From the listing below, copy each line that holds "MKDIAQAIGRATVDAVVADFYTRVRAHPRLSIPFARVADWPRHEAHIAHFWWTSLGGERYLDVDYRVGPKHVEVGVTDALLDDWLALFATTLADHLPDELAAPWYERAARIGQSLLFLAAFAGHPHGGAPGGRA".
⁂
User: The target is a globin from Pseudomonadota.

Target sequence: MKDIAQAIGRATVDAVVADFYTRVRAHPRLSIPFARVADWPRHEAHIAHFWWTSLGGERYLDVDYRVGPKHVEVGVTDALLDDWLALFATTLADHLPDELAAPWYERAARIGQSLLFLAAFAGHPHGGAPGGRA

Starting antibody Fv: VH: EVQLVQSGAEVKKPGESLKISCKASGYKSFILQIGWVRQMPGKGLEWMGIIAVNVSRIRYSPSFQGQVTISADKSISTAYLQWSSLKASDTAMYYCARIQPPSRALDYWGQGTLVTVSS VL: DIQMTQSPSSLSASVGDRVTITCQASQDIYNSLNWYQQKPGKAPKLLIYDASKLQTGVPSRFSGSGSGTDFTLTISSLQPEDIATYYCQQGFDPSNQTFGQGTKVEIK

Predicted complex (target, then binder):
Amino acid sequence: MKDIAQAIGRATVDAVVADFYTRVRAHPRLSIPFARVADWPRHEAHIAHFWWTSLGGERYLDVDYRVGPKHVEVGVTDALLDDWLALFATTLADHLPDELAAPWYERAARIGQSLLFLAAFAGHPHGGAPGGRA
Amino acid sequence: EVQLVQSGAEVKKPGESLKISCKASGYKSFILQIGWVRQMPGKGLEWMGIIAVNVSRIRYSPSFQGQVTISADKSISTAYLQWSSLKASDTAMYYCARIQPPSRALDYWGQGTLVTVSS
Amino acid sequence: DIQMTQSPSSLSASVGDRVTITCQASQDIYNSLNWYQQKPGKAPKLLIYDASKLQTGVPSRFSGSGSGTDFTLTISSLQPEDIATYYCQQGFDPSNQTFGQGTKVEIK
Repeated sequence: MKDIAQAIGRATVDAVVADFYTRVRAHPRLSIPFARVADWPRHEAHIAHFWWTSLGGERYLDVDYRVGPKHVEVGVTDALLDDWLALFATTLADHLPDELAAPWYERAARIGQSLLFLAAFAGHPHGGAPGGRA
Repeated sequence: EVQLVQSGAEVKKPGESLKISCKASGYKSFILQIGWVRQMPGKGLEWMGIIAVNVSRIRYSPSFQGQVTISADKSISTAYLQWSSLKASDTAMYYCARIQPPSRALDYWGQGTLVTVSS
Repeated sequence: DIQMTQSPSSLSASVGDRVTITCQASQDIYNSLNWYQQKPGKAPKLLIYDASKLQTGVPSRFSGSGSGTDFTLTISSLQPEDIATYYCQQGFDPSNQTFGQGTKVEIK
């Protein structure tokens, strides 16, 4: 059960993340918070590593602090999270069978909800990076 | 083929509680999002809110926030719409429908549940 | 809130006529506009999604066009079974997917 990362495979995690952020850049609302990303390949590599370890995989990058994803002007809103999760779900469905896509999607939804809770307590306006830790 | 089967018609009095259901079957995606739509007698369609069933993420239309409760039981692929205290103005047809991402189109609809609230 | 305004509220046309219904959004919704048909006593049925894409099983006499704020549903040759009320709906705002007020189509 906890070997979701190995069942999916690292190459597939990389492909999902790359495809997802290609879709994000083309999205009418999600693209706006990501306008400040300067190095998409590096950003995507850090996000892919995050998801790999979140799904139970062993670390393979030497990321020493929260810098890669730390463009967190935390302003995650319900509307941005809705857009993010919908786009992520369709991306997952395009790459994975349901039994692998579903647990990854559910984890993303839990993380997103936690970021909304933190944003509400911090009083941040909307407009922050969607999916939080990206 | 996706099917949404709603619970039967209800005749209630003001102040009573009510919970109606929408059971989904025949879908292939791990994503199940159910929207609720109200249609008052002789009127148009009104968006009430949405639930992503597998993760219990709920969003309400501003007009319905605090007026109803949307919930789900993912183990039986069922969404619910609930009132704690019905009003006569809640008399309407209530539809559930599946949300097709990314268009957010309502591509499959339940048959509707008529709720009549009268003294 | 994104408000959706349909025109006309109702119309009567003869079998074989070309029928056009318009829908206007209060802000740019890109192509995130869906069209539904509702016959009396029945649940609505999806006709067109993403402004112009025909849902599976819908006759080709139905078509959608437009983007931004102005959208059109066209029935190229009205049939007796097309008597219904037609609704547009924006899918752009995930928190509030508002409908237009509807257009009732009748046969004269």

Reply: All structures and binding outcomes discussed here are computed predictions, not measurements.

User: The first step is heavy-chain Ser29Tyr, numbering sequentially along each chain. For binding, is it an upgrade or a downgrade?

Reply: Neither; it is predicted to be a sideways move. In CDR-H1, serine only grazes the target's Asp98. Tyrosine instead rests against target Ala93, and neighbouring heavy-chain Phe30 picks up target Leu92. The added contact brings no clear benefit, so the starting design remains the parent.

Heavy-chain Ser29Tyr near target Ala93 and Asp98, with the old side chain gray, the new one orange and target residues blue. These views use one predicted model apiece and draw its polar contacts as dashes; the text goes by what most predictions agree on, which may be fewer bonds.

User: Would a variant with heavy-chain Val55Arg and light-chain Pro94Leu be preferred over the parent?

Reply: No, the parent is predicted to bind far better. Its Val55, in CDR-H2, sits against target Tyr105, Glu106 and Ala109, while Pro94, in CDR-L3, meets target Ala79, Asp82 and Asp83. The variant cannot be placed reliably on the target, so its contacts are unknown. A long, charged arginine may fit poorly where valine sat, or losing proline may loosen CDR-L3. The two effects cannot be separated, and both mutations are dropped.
⁂
EXERCISE SOLUTION:
Target sequence: MKDIAQAIGRATVDAVVADFYTRVRAHPRLSIPFARVADWPRHEAHIAHFWWTSLGGERYLDVDYRVGPKHVEVGVTDALLDDWLALFATTLADHLPDELAAPWYERAARIGQSLLFLAAFAGHPHGGAPGGRA
Amino acid sequence: MKDIAQAIGRATVDAVVADFYTRVRAHPRLSIPFARVADWPRHEAHIAHFWWTSLGGERYLDVDYRVGPKHVEVGVTDALLDDWLALFATTLADHLPDELAAPWYERAARIGQSLLFLAAFAGHPHGGAPGGRA
Repeated sequence: MKDIAQAIGRATVDAVVADFYTRVRAHPRLSIPFARVADWPRHEAHIAHFWWTSLGGERYLDVDYRVGPKHVEVGVTDALLDDWLALFATTLADHLPDELAAPWYERAARIGQSLLFLAAFAGHPHGGAPGGRA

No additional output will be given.